▸ THE TASK:
What is needed is the number of lines below that contain the word "lowers", with no other output.

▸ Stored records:

..............................

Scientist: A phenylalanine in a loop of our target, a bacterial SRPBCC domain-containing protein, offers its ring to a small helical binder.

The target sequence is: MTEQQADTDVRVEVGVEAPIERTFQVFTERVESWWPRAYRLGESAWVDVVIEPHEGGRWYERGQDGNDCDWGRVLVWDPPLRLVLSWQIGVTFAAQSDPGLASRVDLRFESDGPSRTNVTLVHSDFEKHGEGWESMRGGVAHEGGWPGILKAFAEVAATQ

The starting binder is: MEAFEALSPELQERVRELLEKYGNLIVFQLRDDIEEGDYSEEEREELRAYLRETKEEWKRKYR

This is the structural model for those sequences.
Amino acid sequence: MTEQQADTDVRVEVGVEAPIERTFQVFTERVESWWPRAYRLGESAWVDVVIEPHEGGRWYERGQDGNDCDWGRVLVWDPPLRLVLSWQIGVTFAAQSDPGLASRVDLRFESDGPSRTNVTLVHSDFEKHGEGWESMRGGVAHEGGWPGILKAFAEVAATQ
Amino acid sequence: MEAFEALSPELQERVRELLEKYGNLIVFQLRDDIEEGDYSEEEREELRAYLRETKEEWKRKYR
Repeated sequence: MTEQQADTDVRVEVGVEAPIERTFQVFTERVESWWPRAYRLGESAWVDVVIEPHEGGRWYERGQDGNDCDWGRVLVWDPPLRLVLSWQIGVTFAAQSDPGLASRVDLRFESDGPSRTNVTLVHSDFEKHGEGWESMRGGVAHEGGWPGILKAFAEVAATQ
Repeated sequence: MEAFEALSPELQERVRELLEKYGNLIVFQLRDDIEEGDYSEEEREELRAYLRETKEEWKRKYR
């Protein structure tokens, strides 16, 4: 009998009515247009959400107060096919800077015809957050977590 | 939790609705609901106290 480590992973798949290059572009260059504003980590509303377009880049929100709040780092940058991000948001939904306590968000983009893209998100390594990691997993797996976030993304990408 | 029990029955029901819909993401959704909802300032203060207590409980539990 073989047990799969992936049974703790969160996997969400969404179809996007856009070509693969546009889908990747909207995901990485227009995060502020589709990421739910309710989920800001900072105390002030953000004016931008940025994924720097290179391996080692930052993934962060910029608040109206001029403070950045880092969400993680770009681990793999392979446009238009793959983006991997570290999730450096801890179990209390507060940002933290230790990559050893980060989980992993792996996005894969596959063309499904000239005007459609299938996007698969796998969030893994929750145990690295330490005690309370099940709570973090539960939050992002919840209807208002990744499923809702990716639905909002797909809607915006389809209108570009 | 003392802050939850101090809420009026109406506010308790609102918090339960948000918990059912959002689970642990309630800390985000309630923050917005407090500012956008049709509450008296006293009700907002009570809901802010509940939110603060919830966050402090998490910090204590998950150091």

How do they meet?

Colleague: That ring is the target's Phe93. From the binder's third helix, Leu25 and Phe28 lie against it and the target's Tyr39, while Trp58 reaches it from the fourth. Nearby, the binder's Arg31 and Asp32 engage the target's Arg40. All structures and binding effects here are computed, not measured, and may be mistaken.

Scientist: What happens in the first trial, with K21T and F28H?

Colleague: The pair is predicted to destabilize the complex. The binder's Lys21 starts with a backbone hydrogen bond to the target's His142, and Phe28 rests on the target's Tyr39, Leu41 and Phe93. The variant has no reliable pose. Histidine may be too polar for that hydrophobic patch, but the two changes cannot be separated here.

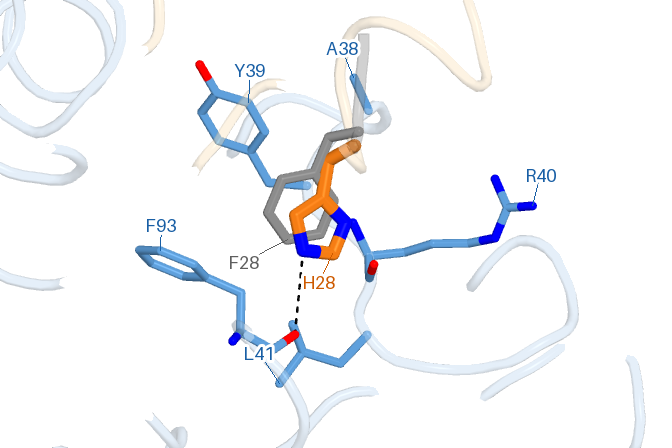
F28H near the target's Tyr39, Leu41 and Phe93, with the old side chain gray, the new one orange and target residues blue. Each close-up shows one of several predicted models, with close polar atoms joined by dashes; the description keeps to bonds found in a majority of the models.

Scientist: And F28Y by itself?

..............................

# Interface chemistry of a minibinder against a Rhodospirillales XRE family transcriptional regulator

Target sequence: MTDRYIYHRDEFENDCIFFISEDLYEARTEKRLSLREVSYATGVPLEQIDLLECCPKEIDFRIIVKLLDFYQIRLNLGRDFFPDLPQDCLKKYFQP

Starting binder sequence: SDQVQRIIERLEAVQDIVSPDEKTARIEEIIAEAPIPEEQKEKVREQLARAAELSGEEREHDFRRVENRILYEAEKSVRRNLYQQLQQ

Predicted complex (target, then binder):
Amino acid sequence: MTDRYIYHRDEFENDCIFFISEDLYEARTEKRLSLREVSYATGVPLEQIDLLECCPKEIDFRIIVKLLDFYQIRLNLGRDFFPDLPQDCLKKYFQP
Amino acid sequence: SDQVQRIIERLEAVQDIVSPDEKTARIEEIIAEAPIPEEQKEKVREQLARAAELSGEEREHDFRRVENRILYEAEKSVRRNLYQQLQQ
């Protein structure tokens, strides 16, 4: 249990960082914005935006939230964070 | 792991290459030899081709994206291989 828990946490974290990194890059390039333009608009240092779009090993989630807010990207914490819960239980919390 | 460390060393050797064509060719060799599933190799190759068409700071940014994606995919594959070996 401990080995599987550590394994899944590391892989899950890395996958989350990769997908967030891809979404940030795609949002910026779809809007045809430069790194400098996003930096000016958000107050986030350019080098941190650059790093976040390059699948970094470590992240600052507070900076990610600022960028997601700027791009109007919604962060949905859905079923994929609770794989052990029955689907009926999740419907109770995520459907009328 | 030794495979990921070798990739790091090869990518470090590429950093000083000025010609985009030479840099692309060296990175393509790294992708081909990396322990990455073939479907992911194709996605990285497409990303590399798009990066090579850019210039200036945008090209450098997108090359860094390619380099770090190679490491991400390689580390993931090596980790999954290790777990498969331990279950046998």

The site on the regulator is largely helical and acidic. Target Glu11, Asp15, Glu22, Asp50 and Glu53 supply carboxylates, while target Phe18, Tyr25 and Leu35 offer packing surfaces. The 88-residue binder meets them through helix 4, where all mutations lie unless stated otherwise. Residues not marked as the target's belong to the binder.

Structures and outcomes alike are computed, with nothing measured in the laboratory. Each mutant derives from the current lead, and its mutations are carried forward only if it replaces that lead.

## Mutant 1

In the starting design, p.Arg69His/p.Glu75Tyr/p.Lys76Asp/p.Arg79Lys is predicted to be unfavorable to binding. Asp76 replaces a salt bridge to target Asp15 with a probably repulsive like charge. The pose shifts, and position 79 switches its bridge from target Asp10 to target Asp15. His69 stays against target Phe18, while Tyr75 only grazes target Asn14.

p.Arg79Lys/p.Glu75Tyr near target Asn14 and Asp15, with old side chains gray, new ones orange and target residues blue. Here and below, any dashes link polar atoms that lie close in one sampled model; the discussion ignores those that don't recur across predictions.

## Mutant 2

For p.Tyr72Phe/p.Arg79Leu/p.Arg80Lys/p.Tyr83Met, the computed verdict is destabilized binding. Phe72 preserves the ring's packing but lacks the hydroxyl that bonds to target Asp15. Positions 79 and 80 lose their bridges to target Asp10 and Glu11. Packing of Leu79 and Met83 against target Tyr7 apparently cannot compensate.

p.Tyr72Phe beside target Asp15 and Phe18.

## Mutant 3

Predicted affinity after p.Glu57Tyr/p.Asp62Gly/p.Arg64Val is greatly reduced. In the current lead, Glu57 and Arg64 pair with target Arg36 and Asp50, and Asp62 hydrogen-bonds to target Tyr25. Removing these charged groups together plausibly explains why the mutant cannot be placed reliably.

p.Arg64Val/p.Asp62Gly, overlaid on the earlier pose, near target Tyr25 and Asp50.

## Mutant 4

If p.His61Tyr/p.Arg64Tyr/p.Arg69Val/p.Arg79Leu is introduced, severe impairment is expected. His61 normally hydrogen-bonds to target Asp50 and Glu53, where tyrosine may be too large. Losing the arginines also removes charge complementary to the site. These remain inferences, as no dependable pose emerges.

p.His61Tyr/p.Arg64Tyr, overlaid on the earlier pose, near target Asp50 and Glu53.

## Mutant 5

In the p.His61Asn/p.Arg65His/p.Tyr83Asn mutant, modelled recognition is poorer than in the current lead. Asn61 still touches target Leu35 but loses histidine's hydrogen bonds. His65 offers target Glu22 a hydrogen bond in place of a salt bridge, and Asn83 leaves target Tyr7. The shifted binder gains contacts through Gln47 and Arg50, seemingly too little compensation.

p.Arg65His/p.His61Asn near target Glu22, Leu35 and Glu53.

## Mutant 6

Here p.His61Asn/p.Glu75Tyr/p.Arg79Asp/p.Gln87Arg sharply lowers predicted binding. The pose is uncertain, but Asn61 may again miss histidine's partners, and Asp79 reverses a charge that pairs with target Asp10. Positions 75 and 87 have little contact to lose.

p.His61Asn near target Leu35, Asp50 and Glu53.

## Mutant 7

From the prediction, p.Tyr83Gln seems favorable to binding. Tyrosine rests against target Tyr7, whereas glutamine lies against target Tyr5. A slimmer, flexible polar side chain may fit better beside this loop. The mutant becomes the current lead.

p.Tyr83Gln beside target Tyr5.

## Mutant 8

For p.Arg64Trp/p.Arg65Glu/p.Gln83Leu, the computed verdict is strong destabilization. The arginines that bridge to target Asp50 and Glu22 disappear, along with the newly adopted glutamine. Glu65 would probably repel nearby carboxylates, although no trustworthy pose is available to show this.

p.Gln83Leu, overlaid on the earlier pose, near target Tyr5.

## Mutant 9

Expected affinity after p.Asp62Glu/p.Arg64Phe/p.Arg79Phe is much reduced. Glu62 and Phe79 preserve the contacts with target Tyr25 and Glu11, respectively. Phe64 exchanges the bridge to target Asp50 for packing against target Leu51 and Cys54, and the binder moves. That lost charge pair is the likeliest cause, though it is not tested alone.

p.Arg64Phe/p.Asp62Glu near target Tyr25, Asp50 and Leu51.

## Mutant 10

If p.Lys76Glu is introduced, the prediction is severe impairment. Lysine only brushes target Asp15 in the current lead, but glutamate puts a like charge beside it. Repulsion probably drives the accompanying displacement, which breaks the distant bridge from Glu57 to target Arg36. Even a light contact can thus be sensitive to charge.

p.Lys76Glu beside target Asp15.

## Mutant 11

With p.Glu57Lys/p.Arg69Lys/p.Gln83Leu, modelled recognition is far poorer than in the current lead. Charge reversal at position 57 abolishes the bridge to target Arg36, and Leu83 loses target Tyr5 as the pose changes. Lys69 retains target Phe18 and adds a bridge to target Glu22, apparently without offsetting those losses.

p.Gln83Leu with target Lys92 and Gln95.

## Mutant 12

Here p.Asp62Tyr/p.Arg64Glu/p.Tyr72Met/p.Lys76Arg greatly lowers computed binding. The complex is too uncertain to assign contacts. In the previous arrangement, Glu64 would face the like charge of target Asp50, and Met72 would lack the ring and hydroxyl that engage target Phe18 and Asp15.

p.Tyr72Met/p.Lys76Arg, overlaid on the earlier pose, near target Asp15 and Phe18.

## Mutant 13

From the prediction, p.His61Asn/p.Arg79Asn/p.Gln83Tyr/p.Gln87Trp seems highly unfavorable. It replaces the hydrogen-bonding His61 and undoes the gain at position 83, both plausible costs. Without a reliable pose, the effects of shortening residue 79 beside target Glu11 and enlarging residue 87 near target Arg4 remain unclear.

..............................

▸ OUTPUT FOR THIS EXERCISE:
2